Aim of the task:
Dropping every picture, set down exactly the lines in the entries below, starting with the line with "R to M at 64 and" and going on through the line with "Next come V".

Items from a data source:
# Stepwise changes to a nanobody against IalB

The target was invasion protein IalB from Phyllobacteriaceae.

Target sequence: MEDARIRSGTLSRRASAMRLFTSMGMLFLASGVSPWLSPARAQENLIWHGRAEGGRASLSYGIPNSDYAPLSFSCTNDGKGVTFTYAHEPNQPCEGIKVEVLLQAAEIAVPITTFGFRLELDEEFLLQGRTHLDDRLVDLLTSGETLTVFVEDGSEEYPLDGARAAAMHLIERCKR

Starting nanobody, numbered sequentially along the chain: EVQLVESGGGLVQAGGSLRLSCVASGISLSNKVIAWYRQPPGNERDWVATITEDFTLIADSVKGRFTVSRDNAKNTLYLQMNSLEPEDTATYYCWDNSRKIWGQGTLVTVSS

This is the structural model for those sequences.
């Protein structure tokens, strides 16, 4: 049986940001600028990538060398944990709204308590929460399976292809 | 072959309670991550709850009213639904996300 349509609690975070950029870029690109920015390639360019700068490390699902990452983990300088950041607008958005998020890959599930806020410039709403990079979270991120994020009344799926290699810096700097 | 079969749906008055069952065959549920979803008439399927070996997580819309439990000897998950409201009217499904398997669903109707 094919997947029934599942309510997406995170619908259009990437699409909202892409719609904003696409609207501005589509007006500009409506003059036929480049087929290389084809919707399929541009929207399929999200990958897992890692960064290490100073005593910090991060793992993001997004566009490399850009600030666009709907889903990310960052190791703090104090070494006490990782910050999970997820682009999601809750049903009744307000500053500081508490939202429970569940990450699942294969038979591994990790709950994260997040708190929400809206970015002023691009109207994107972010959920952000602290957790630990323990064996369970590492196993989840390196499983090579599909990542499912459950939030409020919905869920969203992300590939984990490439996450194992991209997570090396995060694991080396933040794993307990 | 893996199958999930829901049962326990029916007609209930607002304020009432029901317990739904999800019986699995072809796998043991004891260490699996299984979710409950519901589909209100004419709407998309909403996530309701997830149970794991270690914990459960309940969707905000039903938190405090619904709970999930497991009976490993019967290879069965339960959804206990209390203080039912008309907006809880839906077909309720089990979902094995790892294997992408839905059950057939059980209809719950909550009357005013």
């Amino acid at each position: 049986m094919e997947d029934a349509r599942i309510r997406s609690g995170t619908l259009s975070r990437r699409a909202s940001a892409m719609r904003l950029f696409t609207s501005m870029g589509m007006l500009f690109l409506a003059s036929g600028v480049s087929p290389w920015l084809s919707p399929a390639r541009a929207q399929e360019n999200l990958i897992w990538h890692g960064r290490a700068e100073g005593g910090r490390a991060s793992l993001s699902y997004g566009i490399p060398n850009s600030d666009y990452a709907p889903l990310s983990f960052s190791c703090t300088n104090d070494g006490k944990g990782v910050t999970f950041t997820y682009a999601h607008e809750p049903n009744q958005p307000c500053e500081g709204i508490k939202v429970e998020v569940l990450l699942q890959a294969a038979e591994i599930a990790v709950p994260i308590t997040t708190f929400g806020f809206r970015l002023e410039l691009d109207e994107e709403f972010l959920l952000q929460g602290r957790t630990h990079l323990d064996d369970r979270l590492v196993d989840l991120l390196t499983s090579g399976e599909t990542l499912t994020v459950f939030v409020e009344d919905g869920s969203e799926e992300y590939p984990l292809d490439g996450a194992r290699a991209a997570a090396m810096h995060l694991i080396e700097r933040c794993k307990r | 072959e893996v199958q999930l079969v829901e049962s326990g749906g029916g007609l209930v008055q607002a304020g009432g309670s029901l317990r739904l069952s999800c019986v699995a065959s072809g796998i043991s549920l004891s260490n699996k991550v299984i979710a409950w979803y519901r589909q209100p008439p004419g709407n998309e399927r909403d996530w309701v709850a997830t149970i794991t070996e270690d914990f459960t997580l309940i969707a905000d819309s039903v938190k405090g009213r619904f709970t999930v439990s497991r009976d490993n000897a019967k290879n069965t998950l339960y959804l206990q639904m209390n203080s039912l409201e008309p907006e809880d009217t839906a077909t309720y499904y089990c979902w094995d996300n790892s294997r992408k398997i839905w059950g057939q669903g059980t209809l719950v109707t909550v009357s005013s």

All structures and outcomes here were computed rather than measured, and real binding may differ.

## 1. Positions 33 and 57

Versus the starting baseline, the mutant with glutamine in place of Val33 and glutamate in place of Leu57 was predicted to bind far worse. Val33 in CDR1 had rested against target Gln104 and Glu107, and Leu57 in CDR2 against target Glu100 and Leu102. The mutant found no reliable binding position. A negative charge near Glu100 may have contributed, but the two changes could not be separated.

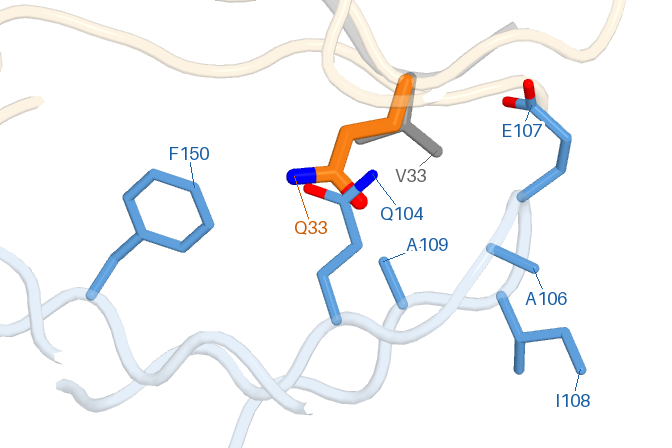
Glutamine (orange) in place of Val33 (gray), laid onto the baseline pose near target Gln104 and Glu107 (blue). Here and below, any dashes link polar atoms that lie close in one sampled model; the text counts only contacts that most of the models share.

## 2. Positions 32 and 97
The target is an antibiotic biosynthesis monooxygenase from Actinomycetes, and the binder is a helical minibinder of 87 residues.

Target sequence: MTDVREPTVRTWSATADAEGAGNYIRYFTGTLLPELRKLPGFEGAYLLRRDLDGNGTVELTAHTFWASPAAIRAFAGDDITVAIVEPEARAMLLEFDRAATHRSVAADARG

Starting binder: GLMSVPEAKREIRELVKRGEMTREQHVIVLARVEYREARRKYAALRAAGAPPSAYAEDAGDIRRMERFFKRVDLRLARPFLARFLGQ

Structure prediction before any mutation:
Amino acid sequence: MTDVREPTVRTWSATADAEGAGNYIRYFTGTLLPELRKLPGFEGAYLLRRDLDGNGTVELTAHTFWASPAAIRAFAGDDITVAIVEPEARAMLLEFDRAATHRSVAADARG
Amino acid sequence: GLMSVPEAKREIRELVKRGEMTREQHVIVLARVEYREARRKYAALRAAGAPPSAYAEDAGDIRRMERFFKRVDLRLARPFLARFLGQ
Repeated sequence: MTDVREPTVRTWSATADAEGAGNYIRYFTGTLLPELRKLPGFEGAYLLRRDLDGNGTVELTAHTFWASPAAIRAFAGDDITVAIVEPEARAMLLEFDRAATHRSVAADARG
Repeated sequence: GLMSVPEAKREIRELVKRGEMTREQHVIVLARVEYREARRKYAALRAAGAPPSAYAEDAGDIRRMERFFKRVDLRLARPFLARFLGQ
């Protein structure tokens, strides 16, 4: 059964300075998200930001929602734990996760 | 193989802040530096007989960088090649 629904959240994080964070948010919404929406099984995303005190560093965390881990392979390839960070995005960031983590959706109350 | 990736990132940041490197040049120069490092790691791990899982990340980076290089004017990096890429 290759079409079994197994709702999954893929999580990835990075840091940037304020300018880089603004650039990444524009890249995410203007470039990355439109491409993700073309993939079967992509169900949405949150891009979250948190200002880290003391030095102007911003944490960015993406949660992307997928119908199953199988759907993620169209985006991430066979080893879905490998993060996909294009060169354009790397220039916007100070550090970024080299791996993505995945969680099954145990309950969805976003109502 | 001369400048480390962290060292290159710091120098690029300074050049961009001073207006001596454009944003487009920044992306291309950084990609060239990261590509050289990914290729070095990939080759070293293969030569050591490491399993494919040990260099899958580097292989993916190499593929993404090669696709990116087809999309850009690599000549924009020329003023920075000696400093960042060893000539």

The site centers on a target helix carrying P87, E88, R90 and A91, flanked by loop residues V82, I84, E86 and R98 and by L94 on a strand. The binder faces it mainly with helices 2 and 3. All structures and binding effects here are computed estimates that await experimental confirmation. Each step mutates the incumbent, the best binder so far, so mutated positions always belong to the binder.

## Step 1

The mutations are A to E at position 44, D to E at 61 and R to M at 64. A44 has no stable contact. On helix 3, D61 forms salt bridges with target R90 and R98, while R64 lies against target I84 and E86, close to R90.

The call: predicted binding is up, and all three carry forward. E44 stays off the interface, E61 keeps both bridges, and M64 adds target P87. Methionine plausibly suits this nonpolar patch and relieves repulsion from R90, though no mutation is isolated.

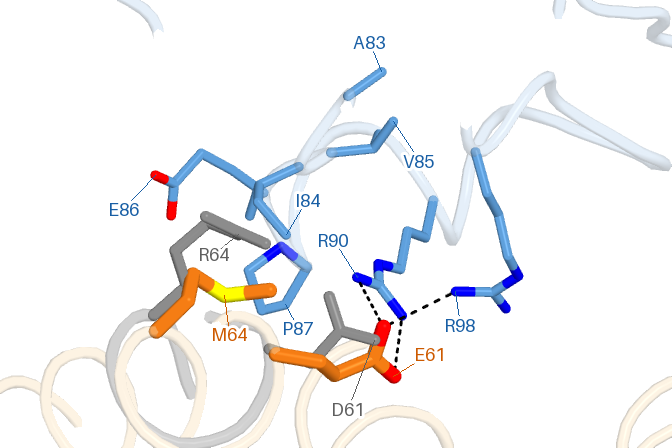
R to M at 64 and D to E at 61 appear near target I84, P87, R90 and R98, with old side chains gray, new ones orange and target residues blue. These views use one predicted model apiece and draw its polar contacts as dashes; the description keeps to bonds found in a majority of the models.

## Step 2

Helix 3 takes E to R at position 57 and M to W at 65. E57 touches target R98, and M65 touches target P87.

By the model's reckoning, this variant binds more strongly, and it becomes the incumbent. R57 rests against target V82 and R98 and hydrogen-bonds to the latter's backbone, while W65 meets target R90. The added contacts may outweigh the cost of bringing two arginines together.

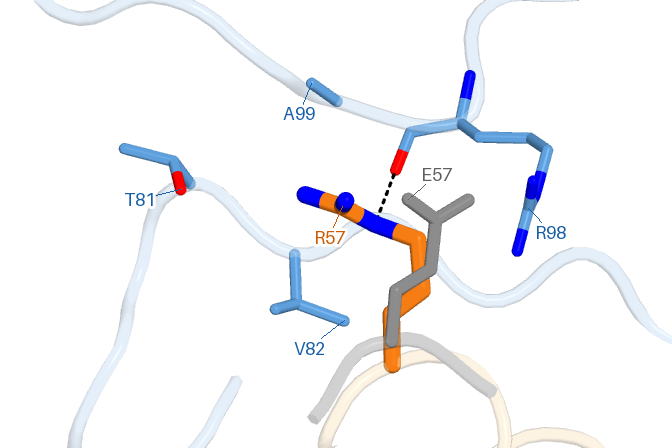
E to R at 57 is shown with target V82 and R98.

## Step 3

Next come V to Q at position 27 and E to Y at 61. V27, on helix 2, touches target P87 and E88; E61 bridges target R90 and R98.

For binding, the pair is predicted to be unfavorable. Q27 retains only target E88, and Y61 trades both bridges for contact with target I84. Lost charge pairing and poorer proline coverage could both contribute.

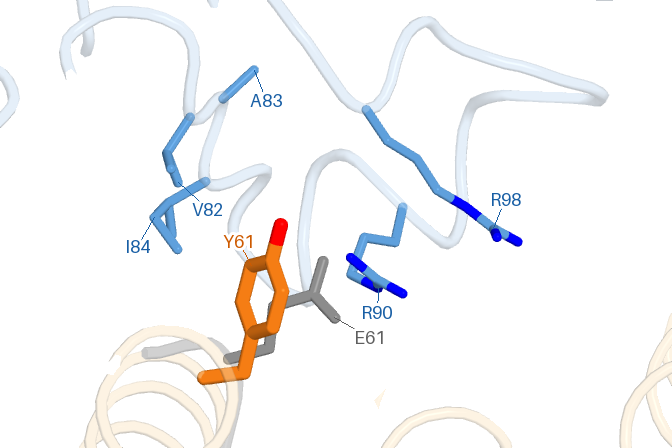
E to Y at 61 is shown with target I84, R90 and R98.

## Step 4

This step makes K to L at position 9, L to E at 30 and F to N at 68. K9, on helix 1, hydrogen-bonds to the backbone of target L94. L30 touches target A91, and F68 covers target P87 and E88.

Exercise output:
R to M at 64 and D to E at 61 appear near target I84, P87, R90 and R98, with old side chains gray, new ones orange and target residues blue. These views use one predicted model apiece and draw its polar contacts as dashes; the description keeps to bonds found in a majority of the models.

## Step 2

Helix 3 takes E to R at position 57 and M to W at 65. E57 touches target R98, and M65 touches target P87.

By the model's reckoning, this variant binds more strongly, and it becomes the incumbent. R57 rests against target V82 and R98 and hydrogen-bonds to the latter's backbone, while W65 meets target R90. The added contacts may outweigh the cost of bringing two arginines together.

E to R at 57 is shown with target V82 and R98.

## Step 3

Next come V to Q at position 27 and E to Y at 61. V27, on helix 2, touches target P87 and E88; E61 bridges target R90 and R98.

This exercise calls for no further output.